RECORDS TO USE START

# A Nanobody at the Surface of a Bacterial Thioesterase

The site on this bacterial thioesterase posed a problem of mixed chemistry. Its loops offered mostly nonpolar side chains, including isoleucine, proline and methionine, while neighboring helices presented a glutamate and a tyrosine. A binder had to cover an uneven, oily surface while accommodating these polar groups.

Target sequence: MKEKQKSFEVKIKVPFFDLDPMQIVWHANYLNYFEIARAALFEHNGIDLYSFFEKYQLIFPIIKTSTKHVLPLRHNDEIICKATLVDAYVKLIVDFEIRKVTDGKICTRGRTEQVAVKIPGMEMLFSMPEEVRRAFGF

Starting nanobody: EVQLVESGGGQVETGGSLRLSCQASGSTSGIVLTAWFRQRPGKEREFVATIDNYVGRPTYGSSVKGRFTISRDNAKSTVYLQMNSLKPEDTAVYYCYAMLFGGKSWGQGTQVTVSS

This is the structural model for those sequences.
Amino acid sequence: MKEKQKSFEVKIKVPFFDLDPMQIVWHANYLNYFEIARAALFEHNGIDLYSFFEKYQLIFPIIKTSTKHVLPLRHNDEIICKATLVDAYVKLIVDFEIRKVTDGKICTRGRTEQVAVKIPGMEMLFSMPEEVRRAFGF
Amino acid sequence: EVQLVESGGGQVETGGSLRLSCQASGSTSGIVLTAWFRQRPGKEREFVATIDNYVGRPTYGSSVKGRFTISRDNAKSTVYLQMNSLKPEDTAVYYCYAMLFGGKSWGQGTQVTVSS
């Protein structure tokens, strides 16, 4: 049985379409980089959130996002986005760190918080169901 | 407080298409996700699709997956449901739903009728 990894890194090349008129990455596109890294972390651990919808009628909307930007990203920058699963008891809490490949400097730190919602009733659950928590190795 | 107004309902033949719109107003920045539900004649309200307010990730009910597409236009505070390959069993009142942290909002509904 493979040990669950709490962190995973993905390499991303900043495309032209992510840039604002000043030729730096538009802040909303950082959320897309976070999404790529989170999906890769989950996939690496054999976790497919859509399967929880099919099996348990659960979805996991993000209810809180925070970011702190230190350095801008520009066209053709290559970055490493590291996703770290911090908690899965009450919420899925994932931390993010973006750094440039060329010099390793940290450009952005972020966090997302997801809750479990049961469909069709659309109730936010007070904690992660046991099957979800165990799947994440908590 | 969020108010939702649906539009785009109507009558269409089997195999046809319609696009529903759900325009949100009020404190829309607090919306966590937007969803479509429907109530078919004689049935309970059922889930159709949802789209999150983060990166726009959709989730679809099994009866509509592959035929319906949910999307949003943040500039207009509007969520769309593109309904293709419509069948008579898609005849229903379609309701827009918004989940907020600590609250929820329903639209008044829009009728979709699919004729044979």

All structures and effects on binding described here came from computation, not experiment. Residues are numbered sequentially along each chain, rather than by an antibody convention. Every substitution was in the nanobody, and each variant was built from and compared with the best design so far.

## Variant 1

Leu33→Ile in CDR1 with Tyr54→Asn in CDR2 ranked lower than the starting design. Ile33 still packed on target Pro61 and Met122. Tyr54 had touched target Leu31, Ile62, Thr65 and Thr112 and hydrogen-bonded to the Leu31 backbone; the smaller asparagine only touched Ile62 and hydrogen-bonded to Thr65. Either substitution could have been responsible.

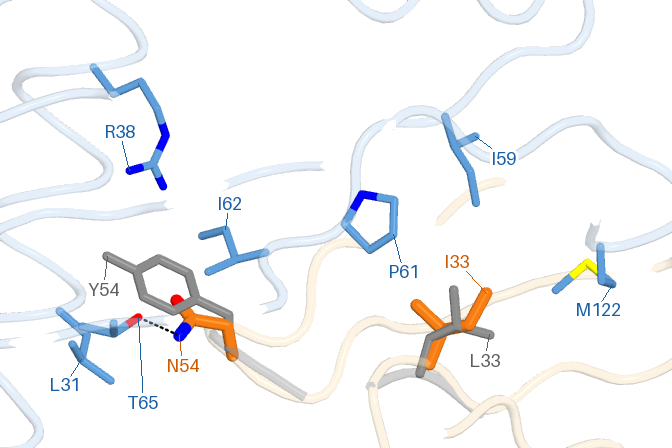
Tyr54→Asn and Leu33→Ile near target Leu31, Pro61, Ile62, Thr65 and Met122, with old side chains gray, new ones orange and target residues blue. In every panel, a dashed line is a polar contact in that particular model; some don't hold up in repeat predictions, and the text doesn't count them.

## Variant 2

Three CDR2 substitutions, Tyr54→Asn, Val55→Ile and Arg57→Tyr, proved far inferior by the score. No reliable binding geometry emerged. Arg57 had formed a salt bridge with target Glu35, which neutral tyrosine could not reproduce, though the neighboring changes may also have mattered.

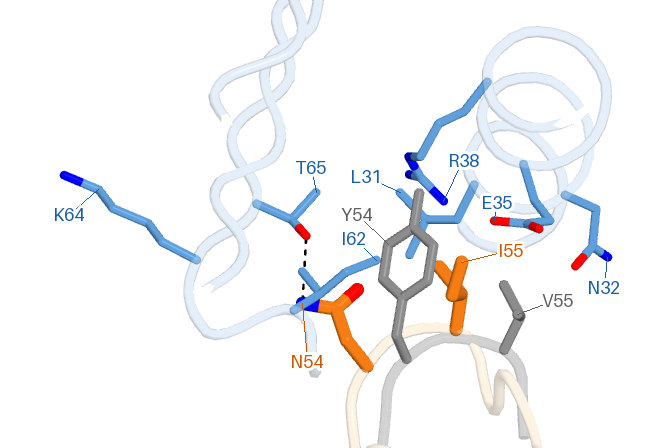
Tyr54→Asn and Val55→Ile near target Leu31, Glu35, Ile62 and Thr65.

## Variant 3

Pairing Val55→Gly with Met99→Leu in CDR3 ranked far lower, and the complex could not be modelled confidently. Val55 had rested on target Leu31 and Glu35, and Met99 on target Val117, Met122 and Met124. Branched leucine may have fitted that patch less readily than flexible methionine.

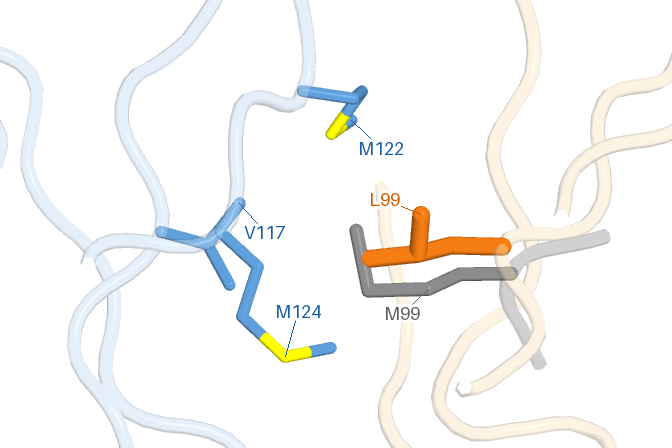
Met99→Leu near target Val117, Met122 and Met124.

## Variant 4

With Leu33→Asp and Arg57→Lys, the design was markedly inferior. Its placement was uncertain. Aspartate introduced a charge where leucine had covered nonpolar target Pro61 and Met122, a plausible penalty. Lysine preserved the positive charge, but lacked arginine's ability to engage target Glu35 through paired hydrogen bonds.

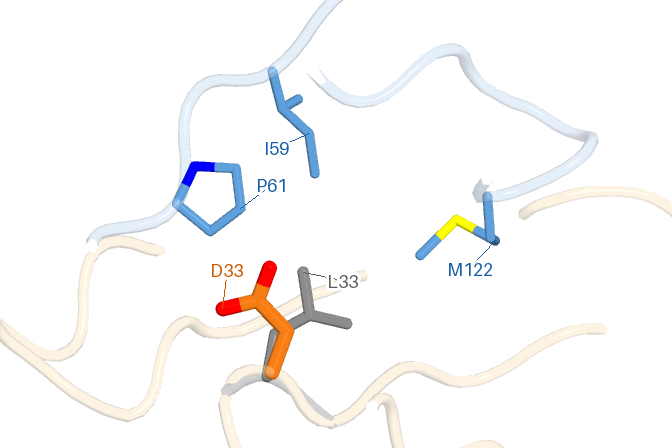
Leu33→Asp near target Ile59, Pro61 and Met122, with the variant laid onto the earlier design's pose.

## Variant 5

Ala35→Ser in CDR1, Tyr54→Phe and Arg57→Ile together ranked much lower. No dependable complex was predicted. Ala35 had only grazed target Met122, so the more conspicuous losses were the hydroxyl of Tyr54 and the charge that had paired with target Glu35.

RECORDS TO USE END
RECORDS TO USE START

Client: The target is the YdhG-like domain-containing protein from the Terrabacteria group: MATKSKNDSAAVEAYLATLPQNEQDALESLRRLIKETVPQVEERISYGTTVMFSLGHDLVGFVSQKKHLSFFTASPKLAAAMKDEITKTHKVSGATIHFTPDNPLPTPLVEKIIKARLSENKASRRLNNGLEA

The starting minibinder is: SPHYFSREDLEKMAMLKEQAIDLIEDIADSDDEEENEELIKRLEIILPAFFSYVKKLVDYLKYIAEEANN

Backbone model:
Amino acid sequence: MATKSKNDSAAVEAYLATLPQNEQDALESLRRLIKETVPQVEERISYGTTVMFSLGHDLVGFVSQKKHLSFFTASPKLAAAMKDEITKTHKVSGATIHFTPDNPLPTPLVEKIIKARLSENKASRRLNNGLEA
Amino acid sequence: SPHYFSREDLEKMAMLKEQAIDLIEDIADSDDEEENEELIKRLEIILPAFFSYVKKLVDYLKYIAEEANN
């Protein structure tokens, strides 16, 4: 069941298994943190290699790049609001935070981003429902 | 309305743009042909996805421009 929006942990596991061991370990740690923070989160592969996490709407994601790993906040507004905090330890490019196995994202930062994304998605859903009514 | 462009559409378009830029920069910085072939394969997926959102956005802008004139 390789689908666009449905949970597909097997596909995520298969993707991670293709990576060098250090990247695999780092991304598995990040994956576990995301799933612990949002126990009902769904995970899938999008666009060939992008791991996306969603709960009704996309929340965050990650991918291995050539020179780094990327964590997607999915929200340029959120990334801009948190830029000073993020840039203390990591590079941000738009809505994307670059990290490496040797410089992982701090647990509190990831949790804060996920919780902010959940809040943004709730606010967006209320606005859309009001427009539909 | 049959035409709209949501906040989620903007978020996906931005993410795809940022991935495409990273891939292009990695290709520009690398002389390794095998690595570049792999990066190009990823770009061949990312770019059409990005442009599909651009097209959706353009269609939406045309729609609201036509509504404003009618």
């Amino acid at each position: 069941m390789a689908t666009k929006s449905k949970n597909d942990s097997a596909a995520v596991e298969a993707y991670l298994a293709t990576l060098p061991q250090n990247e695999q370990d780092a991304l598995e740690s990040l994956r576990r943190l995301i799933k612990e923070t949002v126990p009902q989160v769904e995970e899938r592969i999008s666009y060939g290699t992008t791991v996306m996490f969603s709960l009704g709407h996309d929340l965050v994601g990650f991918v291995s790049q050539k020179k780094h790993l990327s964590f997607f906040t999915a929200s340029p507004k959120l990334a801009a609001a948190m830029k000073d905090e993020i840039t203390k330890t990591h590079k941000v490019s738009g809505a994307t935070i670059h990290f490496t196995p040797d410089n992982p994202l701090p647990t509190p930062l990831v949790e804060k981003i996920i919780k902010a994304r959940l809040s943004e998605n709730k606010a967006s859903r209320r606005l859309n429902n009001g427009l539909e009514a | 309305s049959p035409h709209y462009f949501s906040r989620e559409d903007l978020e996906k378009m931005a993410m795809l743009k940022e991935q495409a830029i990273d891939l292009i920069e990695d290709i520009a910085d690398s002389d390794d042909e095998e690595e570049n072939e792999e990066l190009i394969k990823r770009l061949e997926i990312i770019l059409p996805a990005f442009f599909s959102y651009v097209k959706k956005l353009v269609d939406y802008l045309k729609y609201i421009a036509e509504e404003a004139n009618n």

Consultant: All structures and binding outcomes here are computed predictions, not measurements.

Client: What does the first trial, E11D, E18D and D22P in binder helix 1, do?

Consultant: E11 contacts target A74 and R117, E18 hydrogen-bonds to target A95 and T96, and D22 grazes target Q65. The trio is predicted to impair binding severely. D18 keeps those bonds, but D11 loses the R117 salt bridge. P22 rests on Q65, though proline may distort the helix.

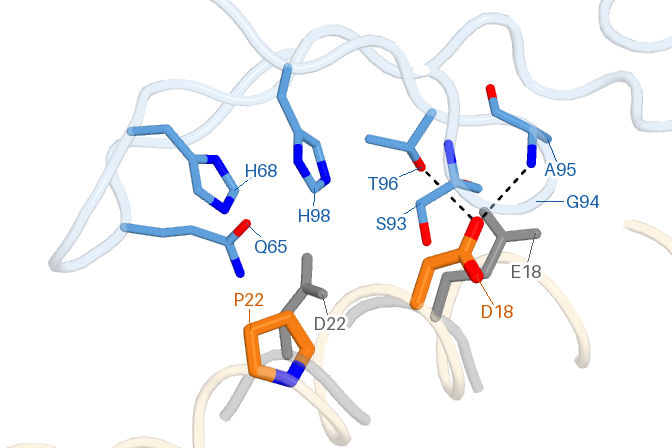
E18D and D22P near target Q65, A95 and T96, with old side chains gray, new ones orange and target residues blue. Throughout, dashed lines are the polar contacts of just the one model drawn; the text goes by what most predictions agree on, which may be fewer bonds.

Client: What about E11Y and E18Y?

RECORDS TO USE END

*WHAT YOU NEED TO DO*: Using the listing above, copy exactly the line that contains "E18D and D22P near", the line that contains "Client: What about E11Y and E18Y?", and each line that falls between them.

*SOLUTION*:
E18D and D22P near target Q65, A95 and T96, with old side chains gray, new ones orange and target residues blue. Throughout, dashed lines are the polar contacts of just the one model drawn; the text goes by what most predictions agree on, which may be fewer bonds.

Client: What about E11Y and E18Y?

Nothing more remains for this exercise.